Brief: Give back the entries exactly, ending with the "A tryptophan presents" line.

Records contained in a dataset
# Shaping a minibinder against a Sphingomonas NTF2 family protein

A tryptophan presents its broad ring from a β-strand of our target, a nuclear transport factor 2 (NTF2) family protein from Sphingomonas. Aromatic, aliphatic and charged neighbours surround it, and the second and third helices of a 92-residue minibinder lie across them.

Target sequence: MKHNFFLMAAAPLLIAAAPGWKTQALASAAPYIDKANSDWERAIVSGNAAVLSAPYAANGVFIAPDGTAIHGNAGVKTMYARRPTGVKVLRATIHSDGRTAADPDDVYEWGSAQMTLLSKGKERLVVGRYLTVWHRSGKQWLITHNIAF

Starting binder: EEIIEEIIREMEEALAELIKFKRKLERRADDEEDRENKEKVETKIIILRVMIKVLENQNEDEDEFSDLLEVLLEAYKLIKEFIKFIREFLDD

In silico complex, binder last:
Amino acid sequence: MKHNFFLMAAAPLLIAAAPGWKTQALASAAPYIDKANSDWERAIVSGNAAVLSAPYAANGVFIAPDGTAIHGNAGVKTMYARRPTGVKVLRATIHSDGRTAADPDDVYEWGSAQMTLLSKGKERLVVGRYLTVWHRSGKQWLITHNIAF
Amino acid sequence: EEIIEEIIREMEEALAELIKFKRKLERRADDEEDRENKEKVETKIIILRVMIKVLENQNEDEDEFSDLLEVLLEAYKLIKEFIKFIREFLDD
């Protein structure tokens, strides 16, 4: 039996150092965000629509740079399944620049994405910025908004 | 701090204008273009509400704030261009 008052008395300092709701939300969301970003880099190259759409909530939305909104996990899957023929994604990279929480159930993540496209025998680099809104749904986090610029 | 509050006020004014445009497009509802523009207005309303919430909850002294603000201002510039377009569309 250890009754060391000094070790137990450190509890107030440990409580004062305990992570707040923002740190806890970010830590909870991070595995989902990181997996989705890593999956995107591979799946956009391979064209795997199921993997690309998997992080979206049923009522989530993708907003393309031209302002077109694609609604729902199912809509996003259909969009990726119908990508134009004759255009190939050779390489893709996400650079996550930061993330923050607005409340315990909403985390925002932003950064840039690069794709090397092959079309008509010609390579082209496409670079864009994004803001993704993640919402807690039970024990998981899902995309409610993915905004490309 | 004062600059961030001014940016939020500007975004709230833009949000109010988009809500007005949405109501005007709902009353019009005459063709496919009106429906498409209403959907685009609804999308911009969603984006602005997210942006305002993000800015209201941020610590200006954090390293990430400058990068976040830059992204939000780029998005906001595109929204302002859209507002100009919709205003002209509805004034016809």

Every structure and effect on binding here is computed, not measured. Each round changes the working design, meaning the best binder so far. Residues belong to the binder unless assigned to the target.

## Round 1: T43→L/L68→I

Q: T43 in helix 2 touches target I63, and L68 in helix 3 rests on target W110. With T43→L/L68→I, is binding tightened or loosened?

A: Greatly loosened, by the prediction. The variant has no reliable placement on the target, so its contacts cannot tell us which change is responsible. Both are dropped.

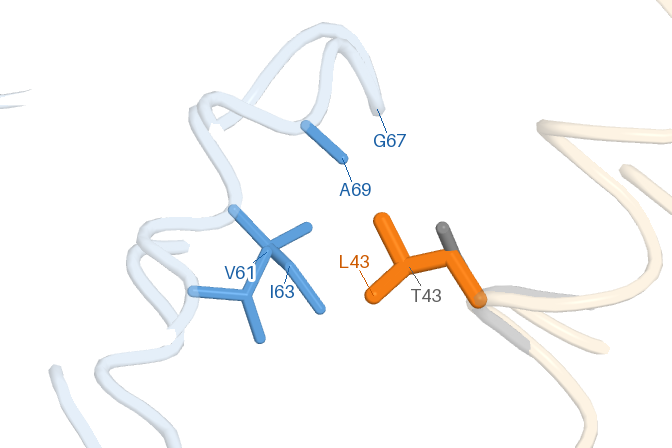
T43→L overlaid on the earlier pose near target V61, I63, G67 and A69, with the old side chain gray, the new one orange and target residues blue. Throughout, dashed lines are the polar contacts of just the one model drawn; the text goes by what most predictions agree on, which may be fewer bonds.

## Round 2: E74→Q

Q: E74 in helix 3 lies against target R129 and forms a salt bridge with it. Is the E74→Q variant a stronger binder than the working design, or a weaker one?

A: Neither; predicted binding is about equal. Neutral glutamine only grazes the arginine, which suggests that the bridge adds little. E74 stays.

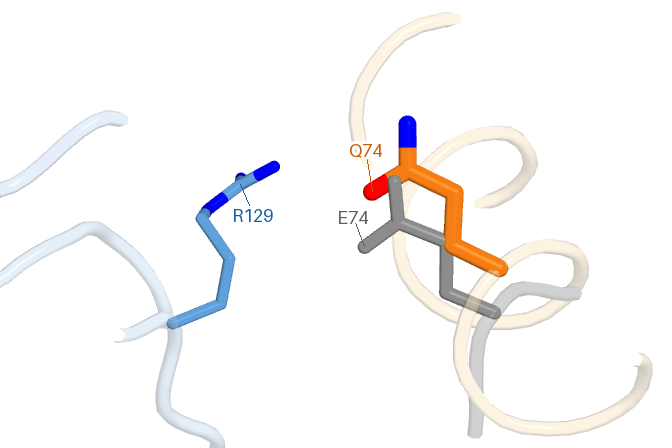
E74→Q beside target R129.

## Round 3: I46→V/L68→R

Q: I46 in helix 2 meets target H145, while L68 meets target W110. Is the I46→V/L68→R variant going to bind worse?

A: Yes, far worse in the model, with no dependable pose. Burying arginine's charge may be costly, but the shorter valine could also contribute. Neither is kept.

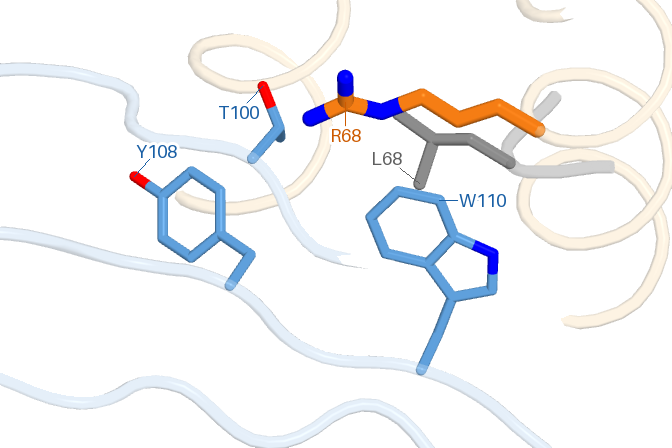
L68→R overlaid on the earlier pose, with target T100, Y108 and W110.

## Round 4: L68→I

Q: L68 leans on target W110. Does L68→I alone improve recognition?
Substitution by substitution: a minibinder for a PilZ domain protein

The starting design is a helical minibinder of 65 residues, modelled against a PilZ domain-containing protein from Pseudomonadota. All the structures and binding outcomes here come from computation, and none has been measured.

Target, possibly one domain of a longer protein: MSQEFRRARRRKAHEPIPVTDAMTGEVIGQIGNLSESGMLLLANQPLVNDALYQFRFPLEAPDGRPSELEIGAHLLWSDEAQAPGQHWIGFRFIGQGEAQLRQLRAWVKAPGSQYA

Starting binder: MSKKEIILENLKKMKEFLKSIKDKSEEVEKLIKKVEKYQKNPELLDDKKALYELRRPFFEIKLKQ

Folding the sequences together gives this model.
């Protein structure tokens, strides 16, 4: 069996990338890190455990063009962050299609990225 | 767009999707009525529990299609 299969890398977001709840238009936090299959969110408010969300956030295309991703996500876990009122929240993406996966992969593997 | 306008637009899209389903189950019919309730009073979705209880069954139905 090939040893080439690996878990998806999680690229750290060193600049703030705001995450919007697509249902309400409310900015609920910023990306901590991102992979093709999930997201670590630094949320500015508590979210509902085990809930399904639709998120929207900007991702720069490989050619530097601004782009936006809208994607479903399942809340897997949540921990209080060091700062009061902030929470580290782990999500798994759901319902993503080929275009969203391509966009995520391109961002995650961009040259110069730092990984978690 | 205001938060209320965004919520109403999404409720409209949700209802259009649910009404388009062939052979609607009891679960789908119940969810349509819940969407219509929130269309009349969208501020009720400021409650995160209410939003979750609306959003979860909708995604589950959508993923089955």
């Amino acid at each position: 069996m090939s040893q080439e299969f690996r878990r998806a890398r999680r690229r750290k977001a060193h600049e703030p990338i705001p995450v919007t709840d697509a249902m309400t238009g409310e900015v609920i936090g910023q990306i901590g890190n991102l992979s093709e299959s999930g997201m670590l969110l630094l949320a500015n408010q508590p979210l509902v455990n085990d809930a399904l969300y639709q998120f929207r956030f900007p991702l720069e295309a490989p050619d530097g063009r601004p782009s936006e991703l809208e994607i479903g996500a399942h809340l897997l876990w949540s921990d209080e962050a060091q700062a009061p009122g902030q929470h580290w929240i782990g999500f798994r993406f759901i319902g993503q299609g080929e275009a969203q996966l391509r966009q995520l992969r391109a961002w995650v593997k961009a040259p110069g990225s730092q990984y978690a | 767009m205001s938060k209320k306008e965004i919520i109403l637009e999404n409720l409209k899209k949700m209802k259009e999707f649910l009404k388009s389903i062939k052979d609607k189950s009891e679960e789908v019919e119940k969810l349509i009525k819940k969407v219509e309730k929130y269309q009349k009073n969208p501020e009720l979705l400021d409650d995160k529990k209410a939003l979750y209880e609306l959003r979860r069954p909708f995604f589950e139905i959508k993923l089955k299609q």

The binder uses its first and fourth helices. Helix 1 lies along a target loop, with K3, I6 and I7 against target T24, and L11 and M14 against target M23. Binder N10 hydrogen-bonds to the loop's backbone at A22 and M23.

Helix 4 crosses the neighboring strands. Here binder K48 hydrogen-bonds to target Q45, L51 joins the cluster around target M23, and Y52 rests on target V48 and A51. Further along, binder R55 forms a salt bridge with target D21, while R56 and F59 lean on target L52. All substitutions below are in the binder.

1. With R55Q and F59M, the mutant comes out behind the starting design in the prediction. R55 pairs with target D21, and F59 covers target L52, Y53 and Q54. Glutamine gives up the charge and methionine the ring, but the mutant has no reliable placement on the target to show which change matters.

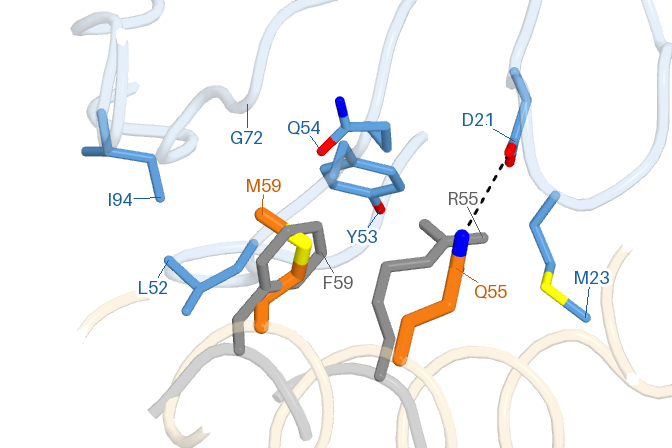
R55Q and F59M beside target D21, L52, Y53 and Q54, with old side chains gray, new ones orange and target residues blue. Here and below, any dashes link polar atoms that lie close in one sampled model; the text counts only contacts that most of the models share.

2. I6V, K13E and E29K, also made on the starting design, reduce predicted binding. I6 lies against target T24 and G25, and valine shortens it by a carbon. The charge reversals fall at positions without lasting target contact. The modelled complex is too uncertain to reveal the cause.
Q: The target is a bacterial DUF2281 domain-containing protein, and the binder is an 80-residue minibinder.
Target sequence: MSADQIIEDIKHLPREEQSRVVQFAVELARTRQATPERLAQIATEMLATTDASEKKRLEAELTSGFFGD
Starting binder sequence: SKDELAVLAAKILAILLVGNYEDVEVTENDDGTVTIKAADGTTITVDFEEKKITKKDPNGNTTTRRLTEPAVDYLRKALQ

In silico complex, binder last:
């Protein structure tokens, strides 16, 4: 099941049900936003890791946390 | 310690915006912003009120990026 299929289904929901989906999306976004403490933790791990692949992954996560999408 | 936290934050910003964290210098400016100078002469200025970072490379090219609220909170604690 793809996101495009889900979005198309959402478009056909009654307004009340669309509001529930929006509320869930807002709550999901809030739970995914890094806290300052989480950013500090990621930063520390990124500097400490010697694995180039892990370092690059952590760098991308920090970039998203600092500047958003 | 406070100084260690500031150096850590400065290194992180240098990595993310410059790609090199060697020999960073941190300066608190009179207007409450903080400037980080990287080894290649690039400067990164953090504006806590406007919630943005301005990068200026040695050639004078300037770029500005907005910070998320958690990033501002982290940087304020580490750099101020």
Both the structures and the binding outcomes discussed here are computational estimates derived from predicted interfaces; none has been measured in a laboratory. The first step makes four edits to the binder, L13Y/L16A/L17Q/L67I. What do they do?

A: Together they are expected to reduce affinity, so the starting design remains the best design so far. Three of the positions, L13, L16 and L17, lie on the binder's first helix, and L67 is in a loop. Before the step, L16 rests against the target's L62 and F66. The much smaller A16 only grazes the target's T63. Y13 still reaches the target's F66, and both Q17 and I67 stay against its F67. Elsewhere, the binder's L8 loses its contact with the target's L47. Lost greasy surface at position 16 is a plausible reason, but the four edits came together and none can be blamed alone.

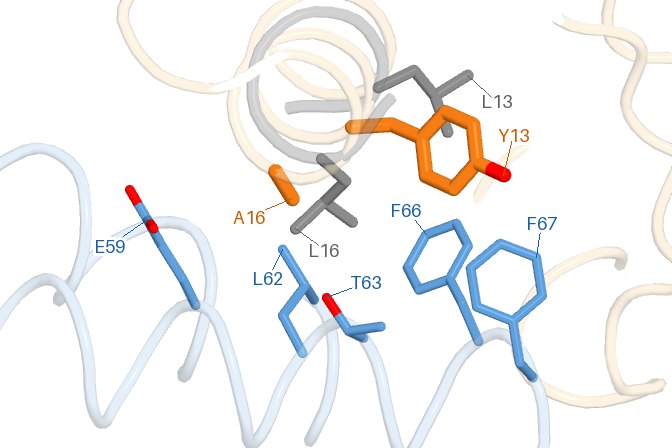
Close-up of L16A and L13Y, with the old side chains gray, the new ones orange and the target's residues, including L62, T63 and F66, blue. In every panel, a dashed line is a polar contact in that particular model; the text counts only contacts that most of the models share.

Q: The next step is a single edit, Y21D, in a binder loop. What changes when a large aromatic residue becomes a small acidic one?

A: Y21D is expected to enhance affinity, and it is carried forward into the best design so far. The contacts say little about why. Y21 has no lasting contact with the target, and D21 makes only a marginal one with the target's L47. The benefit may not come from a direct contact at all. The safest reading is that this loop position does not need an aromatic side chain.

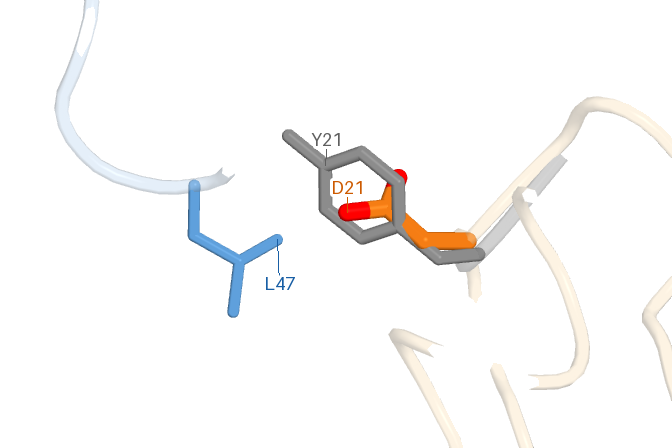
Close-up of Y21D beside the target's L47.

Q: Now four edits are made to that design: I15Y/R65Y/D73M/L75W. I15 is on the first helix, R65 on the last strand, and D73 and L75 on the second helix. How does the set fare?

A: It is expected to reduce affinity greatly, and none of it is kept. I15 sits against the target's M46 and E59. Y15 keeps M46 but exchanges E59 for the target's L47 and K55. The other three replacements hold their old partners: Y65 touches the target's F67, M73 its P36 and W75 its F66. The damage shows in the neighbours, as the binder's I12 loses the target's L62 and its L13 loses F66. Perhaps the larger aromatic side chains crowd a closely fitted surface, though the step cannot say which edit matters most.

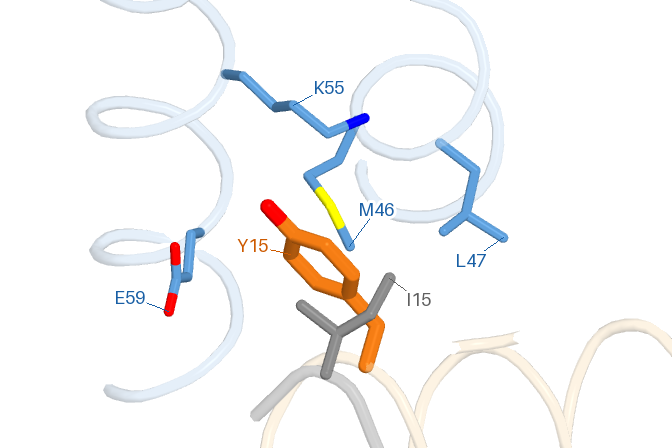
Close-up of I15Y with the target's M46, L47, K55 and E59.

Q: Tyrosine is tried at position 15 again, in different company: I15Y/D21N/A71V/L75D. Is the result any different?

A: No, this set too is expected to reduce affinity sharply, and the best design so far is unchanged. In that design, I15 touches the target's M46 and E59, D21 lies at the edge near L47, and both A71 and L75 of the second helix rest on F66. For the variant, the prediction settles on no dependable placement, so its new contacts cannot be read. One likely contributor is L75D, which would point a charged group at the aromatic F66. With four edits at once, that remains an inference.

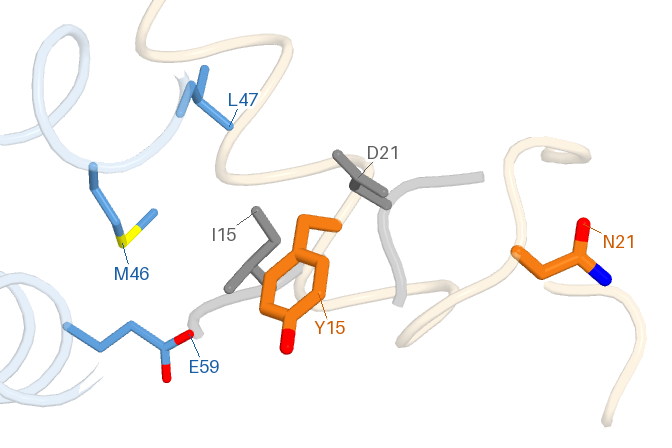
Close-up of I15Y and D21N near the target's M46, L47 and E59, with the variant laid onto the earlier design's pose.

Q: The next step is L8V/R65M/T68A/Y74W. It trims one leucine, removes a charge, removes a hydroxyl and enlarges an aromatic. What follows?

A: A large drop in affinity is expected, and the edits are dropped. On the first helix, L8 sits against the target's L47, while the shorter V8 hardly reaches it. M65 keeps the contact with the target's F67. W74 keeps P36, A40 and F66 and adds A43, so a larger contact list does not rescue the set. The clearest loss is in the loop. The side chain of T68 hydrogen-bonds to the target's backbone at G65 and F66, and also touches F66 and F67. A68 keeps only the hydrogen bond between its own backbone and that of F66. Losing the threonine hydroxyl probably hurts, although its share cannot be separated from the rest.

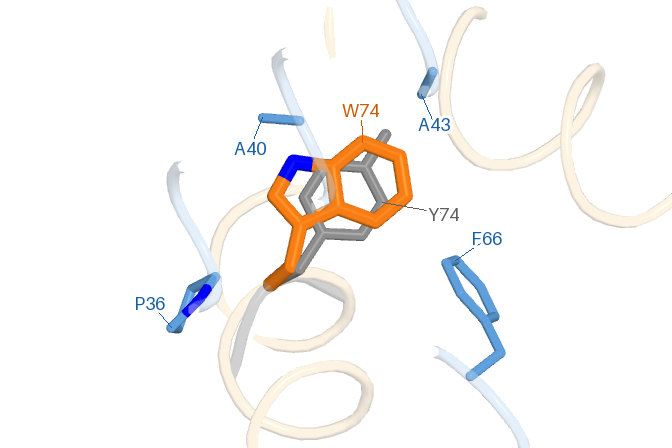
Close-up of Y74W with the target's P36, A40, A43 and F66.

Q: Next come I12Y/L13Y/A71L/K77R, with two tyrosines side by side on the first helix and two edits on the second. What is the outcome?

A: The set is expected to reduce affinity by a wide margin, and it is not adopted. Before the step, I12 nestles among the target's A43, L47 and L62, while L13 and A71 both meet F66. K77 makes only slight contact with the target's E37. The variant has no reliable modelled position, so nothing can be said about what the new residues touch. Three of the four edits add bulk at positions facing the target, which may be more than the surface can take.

Result below:
# Shaping a minibinder against a Sphingomonas NTF2 family protein

A tryptophan presents its broad ring from a β-strand of our target, a nuclear transport factor 2 (NTF2) family protein from Sphingomonas. Aromatic, aliphatic and charged neighbours surround it, and the second and third helices of a 92-residue minibinder lie across them.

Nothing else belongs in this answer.